Once it does go to far, what do you do to stop it? “Bully” is a riveting, emotionally exhausting documentary chronicling the stories of five children who suffered through extreme teasing, and taunting. It presents bullying in its raw, uncut version. Unfortunately for some of the kids, the extreme bullying became unbearable and resulted in suicide. Others relayed tales of extreme suffering due to the emotional and physical abuse inflicted by school mates. The stories of those who had committed suicide were told through the eyes of their grieving parents. Their heart-breaking struggles emphasized the emotional strain associated with the senseless lost of a child. At one point or another, everyone in the theater was teary-eyed.
Because bullying is a national phenomena, there was a surprising lack of diversity in the presentation of the problem. All of the children featured in the movie “Bully” experienced their greatest hardships on the school bus rides to and from school. For the majority of students in urban areas like Philadelphia, daily rides on a school bus is a relatively foreign concept since most students either walk to school or use public transportation.

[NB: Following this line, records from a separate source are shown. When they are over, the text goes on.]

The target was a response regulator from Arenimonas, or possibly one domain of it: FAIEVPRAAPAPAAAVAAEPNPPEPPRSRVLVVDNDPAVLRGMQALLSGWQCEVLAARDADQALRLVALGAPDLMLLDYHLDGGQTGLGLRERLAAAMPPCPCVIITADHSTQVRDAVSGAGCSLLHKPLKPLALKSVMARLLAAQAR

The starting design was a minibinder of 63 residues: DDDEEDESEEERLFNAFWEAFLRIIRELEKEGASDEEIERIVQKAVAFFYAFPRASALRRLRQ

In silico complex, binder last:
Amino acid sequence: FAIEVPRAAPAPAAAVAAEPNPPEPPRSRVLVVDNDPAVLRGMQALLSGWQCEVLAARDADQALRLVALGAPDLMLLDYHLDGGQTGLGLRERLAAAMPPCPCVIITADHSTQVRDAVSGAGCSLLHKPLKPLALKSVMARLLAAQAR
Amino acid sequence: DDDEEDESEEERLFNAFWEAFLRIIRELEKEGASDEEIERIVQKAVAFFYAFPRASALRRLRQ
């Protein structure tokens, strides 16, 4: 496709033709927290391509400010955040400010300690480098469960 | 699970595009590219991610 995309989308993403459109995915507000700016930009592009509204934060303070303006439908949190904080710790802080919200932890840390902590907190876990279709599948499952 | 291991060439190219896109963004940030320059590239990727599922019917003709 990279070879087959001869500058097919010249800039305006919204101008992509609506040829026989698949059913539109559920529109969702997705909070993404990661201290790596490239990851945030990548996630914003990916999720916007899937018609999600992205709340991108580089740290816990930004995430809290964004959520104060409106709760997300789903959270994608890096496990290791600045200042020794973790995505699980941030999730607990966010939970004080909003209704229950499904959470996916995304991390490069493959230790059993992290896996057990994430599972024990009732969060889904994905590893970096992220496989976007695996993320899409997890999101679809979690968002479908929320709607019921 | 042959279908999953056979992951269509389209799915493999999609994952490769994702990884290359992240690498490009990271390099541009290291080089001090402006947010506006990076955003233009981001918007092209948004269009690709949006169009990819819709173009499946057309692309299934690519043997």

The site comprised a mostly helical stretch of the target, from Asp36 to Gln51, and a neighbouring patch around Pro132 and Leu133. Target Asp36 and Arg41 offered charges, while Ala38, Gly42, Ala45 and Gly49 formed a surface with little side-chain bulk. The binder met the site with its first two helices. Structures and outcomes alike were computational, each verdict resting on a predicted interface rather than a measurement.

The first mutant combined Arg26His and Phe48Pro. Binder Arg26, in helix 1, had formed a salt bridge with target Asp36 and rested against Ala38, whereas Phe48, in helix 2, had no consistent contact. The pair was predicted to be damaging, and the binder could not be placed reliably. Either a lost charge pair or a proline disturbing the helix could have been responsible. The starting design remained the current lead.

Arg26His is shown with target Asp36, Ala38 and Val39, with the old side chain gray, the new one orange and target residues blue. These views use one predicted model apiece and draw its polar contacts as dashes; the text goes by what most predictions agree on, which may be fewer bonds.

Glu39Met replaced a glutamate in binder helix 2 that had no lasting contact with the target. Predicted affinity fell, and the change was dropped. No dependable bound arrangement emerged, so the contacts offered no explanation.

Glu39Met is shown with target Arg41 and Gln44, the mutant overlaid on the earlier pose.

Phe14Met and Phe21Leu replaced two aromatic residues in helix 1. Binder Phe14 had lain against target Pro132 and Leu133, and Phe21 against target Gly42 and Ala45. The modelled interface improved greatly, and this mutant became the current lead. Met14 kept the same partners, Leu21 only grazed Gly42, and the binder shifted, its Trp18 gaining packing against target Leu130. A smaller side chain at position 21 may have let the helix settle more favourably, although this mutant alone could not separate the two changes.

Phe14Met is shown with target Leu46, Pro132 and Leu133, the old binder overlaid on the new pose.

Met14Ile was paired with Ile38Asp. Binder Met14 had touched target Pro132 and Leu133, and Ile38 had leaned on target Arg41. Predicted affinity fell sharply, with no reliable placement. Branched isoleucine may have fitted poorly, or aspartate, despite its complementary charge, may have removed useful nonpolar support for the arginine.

Based on information shared by educators, community activist and law enforcement, a large percentage of today’s bullying is the result of comments, threats, and harassment issued via text, Twitter or Facebook. A violent incident usually begins as a threat or challenge issued by one, and the other(s) having to address it to save face. Now “Cyberbullying”- bullying which takes place via social media, has become the impetus for some of the most violent incidents among school-aged youth.
At the conclusion of the screening of BULLY, there was a panel discussion conducted by members of City Council, School District of Philadelphia administrators, media personalities and Pennsylvania State level officials. All were passionately denouncing bullying, but in the end, there was a discussion of passing future legislation, but there are no current solutions or plans of action in place.

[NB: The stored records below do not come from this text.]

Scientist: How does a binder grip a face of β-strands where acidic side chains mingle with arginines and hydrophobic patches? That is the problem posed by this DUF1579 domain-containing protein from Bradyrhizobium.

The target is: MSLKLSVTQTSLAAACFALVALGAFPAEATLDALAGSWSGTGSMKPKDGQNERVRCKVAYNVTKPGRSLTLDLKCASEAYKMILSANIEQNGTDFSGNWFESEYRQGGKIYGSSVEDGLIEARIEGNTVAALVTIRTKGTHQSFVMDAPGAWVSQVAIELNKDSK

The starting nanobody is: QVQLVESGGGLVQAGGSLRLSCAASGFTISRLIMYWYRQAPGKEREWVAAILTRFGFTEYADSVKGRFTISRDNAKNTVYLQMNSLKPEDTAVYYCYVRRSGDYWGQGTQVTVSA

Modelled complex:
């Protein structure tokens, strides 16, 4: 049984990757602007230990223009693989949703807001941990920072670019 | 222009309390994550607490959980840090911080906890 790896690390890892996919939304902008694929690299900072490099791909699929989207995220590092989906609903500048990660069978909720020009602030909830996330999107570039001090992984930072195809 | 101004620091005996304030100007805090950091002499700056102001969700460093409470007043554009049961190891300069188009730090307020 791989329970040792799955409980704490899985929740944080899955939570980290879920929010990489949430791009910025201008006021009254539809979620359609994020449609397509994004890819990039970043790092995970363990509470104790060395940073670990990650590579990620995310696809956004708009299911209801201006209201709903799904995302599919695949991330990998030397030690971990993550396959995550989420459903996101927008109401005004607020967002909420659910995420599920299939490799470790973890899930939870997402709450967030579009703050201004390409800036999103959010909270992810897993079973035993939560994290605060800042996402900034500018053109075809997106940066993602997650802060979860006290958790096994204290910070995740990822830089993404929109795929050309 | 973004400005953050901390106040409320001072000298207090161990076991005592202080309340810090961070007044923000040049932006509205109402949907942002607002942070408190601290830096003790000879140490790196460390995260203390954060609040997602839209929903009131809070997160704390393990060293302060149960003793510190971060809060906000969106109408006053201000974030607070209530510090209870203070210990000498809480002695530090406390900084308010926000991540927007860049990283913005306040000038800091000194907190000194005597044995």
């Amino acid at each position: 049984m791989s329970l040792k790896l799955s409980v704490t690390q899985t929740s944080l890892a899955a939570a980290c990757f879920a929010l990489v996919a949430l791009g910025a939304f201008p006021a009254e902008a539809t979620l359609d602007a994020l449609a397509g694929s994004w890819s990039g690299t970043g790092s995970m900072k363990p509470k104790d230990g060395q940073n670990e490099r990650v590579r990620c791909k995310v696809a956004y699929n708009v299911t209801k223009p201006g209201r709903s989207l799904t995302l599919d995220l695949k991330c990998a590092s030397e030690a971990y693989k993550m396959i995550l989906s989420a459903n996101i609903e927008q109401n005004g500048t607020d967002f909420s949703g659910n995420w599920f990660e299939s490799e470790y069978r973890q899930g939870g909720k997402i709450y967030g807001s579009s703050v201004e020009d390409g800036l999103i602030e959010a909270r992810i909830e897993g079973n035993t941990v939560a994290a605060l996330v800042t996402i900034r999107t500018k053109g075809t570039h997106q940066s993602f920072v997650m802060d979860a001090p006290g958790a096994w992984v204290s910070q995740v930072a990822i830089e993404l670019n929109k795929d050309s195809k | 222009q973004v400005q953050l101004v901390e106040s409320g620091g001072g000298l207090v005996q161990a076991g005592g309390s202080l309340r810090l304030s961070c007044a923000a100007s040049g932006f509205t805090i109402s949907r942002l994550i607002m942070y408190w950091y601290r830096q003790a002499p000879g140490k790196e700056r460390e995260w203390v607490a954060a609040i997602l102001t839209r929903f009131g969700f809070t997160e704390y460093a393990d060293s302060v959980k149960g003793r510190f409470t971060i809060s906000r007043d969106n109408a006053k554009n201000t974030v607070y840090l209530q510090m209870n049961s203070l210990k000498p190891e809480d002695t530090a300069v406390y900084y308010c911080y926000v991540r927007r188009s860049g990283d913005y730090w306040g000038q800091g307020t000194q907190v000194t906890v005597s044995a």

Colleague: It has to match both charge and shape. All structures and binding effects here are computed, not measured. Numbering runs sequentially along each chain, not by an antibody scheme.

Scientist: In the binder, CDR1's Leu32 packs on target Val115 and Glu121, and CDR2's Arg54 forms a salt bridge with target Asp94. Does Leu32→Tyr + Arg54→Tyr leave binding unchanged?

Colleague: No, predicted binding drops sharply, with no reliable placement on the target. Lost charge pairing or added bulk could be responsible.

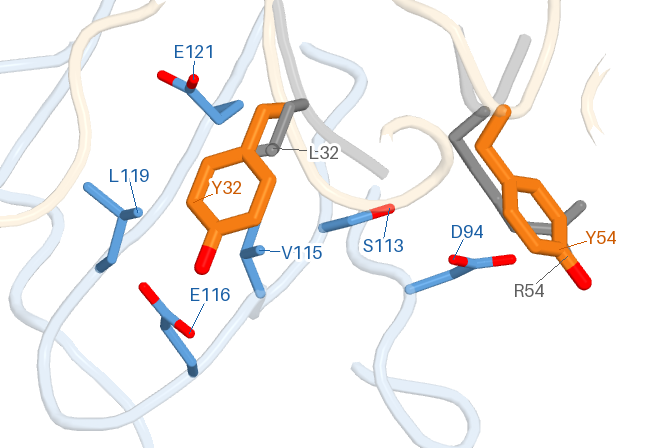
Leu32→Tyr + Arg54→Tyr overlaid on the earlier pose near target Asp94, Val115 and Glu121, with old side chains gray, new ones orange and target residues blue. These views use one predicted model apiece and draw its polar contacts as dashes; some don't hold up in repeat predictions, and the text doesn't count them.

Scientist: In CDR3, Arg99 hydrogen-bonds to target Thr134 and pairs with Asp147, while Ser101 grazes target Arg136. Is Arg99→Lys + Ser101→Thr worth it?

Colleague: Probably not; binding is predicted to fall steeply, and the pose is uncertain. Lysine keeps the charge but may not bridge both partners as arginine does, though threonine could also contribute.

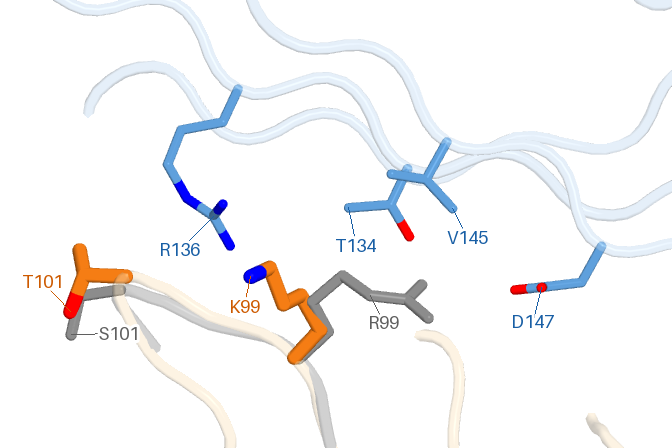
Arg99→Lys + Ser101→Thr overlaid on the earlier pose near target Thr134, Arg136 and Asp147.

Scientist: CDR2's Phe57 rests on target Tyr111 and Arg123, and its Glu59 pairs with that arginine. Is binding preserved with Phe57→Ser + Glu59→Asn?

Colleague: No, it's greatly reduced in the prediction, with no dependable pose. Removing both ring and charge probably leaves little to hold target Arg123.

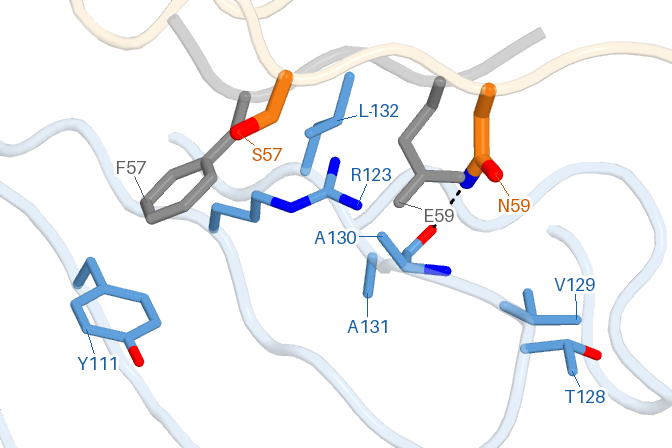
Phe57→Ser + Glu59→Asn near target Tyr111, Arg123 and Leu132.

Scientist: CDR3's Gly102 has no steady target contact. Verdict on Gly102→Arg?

When will we be tired of hashing and rehashing the same problems without developing solutions? If viable solutions are developed, what has to be done for the powers that be to take notice and most importantly, take action? One solution is a program in the Philadelphia area, called Peacekeepers Anti-Bullying Anti- Violence Program which is specifically designed to teach students how to think critically, respect themselves and others, and most importantly, recognize bullying and address it before it becomes problematic. This program was developed with input from both rehabilitated bullies and former victims of bullying. Additionally, it has an academic curriculum (designed by educators) and various components which speak to young people and their issues.
While the movie "Bully" may call attention to the national phenomena identified as one of the major contributing factors to the increase of the suicide rate in America among young people, demanding that it be shown in schools across the country, particularly in urban areas will not produce the desired outcome which is to reduce the number of bullying incidents. However, it does raise students awareness of the effects of bullying and deepens their level of compassion if only momentarily.
Kids need more than a movie to clearly understand the difference between teasing and bullying. While there is a fine line between the two, it is up to us concerned adults, educators, state and local government officials, and community activist to develop, adopt, and implement programs specific to the needs of our young people. Let’s get busy with implementing solutions to the problem rather than continuing discussions relative to the problem. Over 13 million American kids will be bullied this year, making it the most common form of violence experienced by young people in the nation. Our young people’s lives depend on it.